-- YOUR TASK --
Transcribe each line of the records below exactly, excluding any embedded images.

-- DATASET --

════

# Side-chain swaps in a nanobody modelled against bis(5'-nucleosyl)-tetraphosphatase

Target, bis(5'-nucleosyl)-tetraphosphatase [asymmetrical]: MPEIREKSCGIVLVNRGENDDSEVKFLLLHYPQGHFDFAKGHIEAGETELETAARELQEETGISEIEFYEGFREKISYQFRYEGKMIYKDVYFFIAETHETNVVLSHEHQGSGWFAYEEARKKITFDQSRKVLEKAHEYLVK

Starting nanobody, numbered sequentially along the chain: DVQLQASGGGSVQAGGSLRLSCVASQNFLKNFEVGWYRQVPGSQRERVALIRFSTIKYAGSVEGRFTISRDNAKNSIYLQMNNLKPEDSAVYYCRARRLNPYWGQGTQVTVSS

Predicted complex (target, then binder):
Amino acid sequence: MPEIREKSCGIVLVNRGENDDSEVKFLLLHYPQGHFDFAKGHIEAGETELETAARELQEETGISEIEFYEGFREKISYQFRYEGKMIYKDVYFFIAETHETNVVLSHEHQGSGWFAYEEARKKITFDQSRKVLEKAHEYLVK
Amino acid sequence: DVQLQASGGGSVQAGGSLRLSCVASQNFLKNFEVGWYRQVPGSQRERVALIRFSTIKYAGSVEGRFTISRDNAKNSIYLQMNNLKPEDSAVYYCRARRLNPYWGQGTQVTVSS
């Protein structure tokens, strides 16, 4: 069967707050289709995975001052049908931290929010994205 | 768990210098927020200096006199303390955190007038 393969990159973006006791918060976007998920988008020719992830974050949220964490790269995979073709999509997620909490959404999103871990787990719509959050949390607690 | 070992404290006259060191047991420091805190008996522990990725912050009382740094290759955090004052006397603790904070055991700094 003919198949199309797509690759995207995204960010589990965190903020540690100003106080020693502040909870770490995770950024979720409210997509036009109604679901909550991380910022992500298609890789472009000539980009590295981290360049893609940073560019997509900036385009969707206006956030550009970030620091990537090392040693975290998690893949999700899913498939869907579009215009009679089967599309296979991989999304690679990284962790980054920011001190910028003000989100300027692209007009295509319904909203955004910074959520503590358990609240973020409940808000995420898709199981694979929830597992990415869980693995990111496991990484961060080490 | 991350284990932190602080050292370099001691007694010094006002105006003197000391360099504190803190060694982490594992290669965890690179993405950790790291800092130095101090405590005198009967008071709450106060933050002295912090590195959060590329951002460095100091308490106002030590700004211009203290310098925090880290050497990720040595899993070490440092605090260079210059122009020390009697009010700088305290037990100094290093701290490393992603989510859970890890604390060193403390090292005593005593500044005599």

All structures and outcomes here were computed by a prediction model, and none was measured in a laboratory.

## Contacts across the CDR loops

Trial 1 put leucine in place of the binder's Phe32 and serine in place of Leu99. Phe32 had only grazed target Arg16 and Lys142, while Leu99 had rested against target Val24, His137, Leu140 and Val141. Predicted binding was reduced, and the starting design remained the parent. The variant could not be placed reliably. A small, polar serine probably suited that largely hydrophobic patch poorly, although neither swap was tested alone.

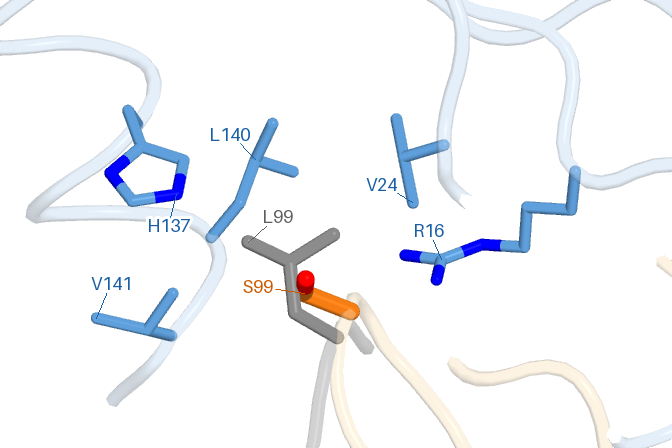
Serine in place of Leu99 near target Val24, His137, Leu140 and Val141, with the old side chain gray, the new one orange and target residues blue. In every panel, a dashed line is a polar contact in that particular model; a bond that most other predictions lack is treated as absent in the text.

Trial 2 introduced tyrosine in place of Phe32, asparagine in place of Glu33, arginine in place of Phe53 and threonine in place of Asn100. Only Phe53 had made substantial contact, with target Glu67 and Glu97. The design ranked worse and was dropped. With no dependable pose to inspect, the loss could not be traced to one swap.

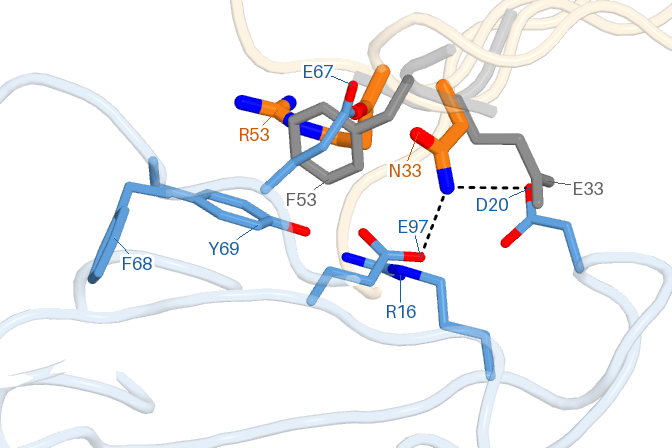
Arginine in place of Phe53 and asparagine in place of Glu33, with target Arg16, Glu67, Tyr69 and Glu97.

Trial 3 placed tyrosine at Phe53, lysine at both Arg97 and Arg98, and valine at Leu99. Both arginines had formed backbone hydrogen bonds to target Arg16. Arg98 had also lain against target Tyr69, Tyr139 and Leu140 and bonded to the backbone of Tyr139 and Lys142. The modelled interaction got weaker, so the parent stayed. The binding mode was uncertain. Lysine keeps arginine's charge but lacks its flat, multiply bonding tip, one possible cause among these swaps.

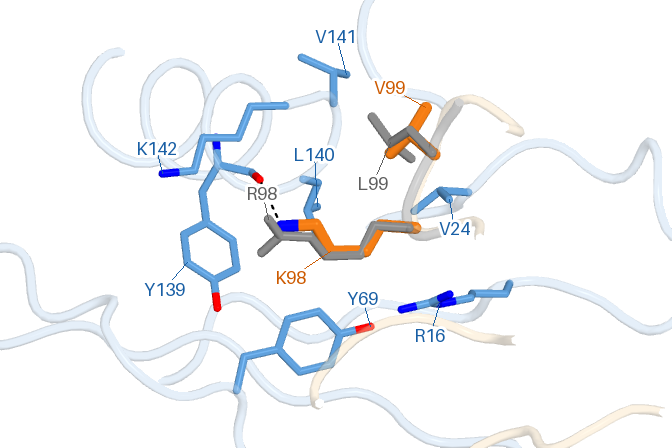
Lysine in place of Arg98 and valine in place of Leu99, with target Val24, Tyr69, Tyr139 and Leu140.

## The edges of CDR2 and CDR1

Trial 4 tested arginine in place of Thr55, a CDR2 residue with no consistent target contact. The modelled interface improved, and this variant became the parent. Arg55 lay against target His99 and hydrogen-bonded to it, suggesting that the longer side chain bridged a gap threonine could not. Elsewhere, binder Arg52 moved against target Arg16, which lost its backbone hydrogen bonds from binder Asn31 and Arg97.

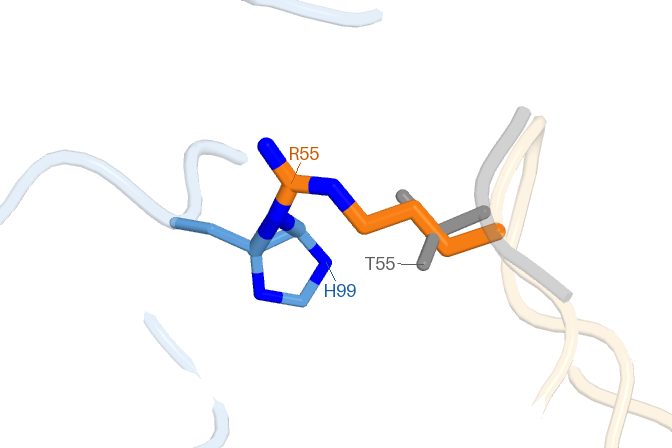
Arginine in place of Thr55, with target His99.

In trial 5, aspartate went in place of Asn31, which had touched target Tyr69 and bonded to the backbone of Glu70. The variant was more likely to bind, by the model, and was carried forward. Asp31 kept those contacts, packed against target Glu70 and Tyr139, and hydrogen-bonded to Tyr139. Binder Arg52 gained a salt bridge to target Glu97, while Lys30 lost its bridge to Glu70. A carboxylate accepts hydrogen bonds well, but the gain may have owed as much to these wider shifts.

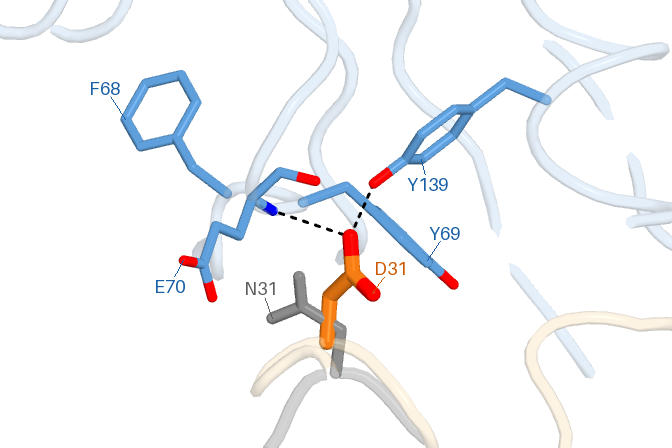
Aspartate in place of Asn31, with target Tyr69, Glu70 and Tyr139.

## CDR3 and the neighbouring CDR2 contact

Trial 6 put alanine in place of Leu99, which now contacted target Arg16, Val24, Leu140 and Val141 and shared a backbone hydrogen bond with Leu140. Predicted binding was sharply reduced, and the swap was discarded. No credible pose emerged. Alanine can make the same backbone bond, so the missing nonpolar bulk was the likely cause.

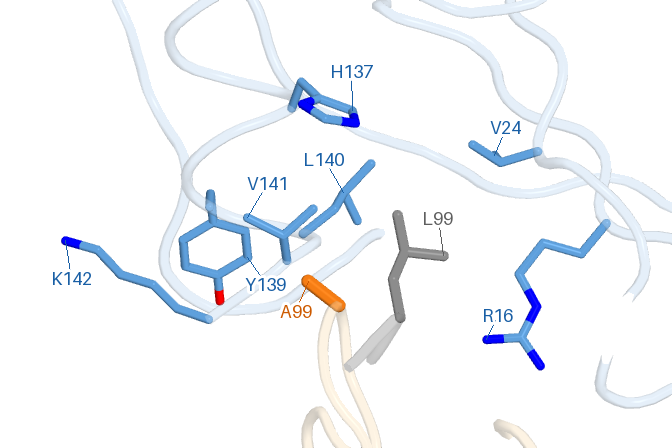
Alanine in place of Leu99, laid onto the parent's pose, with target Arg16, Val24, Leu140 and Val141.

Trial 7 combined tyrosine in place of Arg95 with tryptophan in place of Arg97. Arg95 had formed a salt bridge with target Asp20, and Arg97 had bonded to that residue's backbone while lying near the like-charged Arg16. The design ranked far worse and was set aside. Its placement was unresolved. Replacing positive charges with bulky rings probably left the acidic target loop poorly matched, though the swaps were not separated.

════

-- EXERCISE OUTPUT --
# Side-chain swaps in a nanobody modelled against bis(5'-nucleosyl)-tetraphosphatase

Target, bis(5'-nucleosyl)-tetraphosphatase [asymmetrical]: MPEIREKSCGIVLVNRGENDDSEVKFLLLHYPQGHFDFAKGHIEAGETELETAARELQEETGISEIEFYEGFREKISYQFRYEGKMIYKDVYFFIAETHETNVVLSHEHQGSGWFAYEEARKKITFDQSRKVLEKAHEYLVK

Starting nanobody, numbered sequentially along the chain: DVQLQASGGGSVQAGGSLRLSCVASQNFLKNFEVGWYRQVPGSQRERVALIRFSTIKYAGSVEGRFTISRDNAKNSIYLQMNNLKPEDSAVYYCRARRLNPYWGQGTQVTVSS

Predicted complex (target, then binder):
Amino acid sequence: MPEIREKSCGIVLVNRGENDDSEVKFLLLHYPQGHFDFAKGHIEAGETELETAARELQEETGISEIEFYEGFREKISYQFRYEGKMIYKDVYFFIAETHETNVVLSHEHQGSGWFAYEEARKKITFDQSRKVLEKAHEYLVK
Amino acid sequence: DVQLQASGGGSVQAGGSLRLSCVASQNFLKNFEVGWYRQVPGSQRERVALIRFSTIKYAGSVEGRFTISRDNAKNSIYLQMNNLKPEDSAVYYCRARRLNPYWGQGTQVTVSS
């Protein structure tokens, strides 16, 4: 069967707050289709995975001052049908931290929010994205 | 768990210098927020200096006199303390955190007038 393969990159973006006791918060976007998920988008020719992830974050949220964490790269995979073709999509997620909490959404999103871990787990719509959050949390607690 | 070992404290006259060191047991420091805190008996522990990725912050009382740094290759955090004052006397603790904070055991700094 003919198949199309797509690759995207995204960010589990965190903020540690100003106080020693502040909870770490995770950024979720409210997509036009109604679901909550991380910022992500298609890789472009000539980009590295981290360049893609940073560019997509900036385009969707206006956030550009970030620091990537090392040693975290998690893949999700899913498939869907579009215009009679089967599309296979991989999304690679990284962790980054920011001190910028003000989100300027692209007009295509319904909203955004910074959520503590358990609240973020409940808000995420898709199981694979929830597992990415869980693995990111496991990484961060080490 | 991350284990932190602080050292370099001691007694010094006002105006003197000391360099504190803190060694982490594992290669965890690179993405950790790291800092130095101090405590005198009967008071709450106060933050002295912090590195959060590329951002460095100091308490106002030590700004211009203290310098925090880290050497990720040595899993070490440092605090260079210059122009020390009697009010700088305290037990100094290093701290490393992603989510859970890890604390060193403390090292005593005593500044005599």

All structures and outcomes here were computed by a prediction model, and none was measured in a laboratory.

## Contacts across the CDR loops

Trial 1 put leucine in place of the binder's Phe32 and serine in place of Leu99. Phe32 had only grazed target Arg16 and Lys142, while Leu99 had rested against target Val24, His137, Leu140 and Val141. Predicted binding was reduced, and the starting design remained the parent. The variant could not be placed reliably. A small, polar serine probably suited that largely hydrophobic patch poorly, although neither swap was tested alone.

Serine in place of Leu99 near target Val24, His137, Leu140 and Val141, with the old side chain gray, the new one orange and target residues blue. In every panel, a dashed line is a polar contact in that particular model; a bond that most other predictions lack is treated as absent in the text.

Trial 2 introduced tyrosine in place of Phe32, asparagine in place of Glu33, arginine in place of Phe53 and threonine in place of Asn100. Only Phe53 had made substantial contact, with target Glu67 and Glu97. The design ranked worse and was dropped. With no dependable pose to inspect, the loss could not be traced to one swap.

Arginine in place of Phe53 and asparagine in place of Glu33, with target Arg16, Glu67, Tyr69 and Glu97.

Trial 3 placed tyrosine at Phe53, lysine at both Arg97 and Arg98, and valine at Leu99. Both arginines had formed backbone hydrogen bonds to target Arg16. Arg98 had also lain against target Tyr69, Tyr139 and Leu140 and bonded to the backbone of Tyr139 and Lys142. The modelled interaction got weaker, so the parent stayed. The binding mode was uncertain. Lysine keeps arginine's charge but lacks its flat, multiply bonding tip, one possible cause among these swaps.

Lysine in place of Arg98 and valine in place of Leu99, with target Val24, Tyr69, Tyr139 and Leu140.

## The edges of CDR2 and CDR1

Trial 4 tested arginine in place of Thr55, a CDR2 residue with no consistent target contact. The modelled interface improved, and this variant became the parent. Arg55 lay against target His99 and hydrogen-bonded to it, suggesting that the longer side chain bridged a gap threonine could not. Elsewhere, binder Arg52 moved against target Arg16, which lost its backbone hydrogen bonds from binder Asn31 and Arg97.

Arginine in place of Thr55, with target His99.

In trial 5, aspartate went in place of Asn31, which had touched target Tyr69 and bonded to the backbone of Glu70. The variant was more likely to bind, by the model, and was carried forward. Asp31 kept those contacts, packed against target Glu70 and Tyr139, and hydrogen-bonded to Tyr139. Binder Arg52 gained a salt bridge to target Glu97, while Lys30 lost its bridge to Glu70. A carboxylate accepts hydrogen bonds well, but the gain may have owed as much to these wider shifts.

Aspartate in place of Asn31, with target Tyr69, Glu70 and Tyr139.

## CDR3 and the neighbouring CDR2 contact

Trial 6 put alanine in place of Leu99, which now contacted target Arg16, Val24, Leu140 and Val141 and shared a backbone hydrogen bond with Leu140. Predicted binding was sharply reduced, and the swap was discarded. No credible pose emerged. Alanine can make the same backbone bond, so the missing nonpolar bulk was the likely cause.

Alanine in place of Leu99, laid onto the parent's pose, with target Arg16, Val24, Leu140 and Val141.

Trial 7 combined tyrosine in place of Arg95 with tryptophan in place of Arg97. Arg95 had formed a salt bridge with target Asp20, and Arg97 had bonded to that residue's backbone while lying near the like-charged Arg16. The design ranked far worse and was set aside. Its placement was unresolved. Replacing positive charges with bulky rings probably left the acidic target loop poorly matched, though the swaps were not separated.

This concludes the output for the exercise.